Look through the material below. Return exactly the lines from the one with "Every structure and" through the one with "Variant D48E/L53R/K73E shows", both included.

_Recorded data_.
Segment Open

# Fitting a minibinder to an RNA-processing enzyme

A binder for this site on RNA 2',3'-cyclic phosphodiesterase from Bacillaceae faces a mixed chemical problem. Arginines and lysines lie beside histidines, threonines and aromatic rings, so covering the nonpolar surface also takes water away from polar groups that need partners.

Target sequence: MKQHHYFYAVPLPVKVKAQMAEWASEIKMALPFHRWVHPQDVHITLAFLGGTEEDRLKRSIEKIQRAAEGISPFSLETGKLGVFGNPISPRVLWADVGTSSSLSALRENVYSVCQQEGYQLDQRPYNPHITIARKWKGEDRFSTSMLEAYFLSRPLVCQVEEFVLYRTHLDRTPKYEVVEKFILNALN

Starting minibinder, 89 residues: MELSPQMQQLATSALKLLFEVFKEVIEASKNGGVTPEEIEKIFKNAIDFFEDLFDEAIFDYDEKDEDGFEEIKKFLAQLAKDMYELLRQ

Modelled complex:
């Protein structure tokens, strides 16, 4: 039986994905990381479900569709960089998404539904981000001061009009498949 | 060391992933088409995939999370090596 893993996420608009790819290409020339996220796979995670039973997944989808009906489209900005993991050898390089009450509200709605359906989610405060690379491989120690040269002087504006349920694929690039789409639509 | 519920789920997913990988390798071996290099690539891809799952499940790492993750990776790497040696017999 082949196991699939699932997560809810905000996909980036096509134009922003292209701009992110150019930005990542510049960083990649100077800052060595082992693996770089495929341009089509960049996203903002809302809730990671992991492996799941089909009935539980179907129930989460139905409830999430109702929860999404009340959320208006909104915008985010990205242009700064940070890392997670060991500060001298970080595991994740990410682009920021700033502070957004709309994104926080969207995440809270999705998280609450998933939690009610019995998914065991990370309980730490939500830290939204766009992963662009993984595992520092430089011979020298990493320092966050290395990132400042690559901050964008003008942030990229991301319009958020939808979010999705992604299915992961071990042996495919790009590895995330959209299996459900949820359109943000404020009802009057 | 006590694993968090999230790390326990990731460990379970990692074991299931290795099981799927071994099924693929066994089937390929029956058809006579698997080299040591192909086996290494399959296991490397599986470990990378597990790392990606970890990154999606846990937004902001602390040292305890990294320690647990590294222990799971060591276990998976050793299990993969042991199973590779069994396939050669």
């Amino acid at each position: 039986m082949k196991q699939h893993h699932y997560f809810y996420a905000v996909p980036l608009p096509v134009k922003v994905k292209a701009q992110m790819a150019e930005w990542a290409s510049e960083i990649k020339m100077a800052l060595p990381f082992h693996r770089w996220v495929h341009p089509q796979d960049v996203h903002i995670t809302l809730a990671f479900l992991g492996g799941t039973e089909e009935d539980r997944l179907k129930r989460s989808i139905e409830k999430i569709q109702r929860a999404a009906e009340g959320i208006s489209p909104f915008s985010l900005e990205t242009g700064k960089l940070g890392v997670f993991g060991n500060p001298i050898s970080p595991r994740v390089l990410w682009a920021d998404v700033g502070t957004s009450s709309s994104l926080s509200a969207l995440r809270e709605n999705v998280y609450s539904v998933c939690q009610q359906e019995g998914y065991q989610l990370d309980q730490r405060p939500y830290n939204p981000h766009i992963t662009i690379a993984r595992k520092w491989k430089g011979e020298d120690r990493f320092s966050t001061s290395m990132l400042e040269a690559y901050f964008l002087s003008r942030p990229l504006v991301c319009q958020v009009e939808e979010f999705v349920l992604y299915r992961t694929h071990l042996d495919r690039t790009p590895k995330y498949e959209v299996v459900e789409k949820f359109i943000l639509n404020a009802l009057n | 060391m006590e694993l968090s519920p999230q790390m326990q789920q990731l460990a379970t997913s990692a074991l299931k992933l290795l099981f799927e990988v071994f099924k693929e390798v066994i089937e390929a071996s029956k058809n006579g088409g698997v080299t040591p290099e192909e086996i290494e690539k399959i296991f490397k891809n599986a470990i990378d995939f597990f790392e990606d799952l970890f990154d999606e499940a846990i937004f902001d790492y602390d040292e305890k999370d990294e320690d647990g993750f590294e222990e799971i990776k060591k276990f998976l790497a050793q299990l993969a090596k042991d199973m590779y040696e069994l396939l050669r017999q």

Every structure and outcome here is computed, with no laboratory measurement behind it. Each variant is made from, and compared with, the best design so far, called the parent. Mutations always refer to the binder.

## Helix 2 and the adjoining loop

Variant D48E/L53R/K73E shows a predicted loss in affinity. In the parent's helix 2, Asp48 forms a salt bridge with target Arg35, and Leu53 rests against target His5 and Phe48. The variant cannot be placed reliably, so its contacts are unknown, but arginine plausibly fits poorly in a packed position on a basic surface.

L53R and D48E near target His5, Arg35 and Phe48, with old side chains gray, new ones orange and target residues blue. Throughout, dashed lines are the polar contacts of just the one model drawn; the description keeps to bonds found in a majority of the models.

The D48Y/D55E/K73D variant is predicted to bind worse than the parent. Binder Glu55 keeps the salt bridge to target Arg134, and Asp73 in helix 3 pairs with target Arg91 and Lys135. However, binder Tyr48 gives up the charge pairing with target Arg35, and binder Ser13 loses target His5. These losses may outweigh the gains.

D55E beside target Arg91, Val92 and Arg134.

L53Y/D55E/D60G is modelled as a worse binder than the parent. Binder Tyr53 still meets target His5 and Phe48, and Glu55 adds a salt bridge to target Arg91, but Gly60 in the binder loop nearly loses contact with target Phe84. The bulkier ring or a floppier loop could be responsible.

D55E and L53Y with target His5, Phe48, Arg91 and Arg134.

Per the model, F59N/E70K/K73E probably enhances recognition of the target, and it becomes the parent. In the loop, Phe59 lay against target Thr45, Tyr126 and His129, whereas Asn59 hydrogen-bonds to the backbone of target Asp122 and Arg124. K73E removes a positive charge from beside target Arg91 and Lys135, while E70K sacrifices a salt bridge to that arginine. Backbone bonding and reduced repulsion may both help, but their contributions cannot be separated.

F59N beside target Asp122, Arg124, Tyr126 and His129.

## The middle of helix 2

Segment Closed
Segment Open

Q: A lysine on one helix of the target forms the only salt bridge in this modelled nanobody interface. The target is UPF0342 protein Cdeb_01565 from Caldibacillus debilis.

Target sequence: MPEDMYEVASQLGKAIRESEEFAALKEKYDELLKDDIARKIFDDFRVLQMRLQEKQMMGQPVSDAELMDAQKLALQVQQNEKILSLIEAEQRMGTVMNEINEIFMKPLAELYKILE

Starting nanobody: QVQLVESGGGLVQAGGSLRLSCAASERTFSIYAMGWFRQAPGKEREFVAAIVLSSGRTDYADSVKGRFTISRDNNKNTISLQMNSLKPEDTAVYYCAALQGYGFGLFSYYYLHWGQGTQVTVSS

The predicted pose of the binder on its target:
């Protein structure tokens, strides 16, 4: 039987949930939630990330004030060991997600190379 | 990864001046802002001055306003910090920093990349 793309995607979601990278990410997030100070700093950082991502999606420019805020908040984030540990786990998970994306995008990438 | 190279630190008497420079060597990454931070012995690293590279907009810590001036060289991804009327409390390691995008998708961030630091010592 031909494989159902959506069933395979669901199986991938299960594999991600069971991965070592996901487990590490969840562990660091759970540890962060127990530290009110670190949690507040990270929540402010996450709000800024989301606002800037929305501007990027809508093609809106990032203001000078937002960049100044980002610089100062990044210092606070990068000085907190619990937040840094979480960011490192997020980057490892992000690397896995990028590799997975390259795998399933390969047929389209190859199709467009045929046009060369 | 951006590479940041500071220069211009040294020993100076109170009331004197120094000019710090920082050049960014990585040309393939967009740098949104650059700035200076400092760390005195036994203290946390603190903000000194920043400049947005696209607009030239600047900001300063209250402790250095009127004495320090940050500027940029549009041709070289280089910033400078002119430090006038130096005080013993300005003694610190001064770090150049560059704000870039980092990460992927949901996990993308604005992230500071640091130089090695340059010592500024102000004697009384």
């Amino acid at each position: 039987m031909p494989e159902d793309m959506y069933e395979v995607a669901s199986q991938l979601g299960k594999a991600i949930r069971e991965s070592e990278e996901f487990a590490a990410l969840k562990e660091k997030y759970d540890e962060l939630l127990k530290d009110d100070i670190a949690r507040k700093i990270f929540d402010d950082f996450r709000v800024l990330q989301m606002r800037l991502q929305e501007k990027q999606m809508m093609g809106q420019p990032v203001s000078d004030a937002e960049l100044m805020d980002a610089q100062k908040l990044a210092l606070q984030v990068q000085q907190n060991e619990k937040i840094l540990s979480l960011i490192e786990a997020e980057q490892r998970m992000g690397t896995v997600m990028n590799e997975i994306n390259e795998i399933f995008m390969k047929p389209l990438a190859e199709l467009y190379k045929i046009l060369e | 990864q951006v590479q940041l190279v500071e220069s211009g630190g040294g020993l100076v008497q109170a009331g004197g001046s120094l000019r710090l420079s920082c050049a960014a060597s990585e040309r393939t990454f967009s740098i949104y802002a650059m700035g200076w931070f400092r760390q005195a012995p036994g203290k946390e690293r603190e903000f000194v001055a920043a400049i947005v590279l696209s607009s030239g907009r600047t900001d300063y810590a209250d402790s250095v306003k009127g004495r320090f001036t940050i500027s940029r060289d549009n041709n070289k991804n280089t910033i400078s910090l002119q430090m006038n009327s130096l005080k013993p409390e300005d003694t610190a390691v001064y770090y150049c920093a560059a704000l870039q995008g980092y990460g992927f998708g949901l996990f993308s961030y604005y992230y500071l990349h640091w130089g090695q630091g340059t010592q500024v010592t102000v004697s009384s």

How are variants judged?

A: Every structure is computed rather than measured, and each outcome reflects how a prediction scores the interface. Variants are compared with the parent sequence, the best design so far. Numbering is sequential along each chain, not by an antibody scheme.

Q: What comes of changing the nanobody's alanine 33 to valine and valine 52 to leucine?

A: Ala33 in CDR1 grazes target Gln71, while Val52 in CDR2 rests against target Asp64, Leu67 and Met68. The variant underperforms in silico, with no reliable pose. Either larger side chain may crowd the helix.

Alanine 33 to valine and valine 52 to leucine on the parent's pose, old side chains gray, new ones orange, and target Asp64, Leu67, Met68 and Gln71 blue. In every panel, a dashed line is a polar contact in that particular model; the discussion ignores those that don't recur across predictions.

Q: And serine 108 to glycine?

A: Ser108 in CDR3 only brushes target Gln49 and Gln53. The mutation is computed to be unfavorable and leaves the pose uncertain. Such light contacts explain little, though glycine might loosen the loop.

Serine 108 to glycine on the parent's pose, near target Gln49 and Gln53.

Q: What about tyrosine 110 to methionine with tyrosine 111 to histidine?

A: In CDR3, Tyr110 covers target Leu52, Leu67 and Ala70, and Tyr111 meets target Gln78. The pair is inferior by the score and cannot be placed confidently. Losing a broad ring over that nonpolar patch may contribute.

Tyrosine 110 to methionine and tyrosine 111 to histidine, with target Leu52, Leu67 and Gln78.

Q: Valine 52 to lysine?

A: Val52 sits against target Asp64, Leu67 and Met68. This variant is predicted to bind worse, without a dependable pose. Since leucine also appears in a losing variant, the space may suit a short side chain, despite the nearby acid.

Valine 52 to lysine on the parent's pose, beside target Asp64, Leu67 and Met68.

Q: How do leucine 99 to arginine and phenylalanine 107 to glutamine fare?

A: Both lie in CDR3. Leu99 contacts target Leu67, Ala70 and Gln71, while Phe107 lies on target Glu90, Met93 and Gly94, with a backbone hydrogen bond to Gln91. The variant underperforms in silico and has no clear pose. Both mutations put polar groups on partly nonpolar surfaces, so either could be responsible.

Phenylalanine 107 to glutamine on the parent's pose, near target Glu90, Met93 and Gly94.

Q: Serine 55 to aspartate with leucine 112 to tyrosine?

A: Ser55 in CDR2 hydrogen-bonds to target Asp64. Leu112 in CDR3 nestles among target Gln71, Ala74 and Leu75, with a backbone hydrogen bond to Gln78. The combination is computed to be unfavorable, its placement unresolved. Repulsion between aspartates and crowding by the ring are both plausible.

Segment Closed

_Solution for this exercise_.
Every structure and outcome here is computed, with no laboratory measurement behind it. Each variant is made from, and compared with, the best design so far, called the parent. Mutations always refer to the binder.

## Helix 2 and the adjoining loop

Variant D48E/L53R/K73E shows a predicted loss in affinity. In the parent's helix 2, Asp48 forms a salt bridge with target Arg35, and Leu53 rests against target His5 and Phe48. The variant cannot be placed reliably, so its contacts are unknown, but arginine plausibly fits poorly in a packed position on a basic surface.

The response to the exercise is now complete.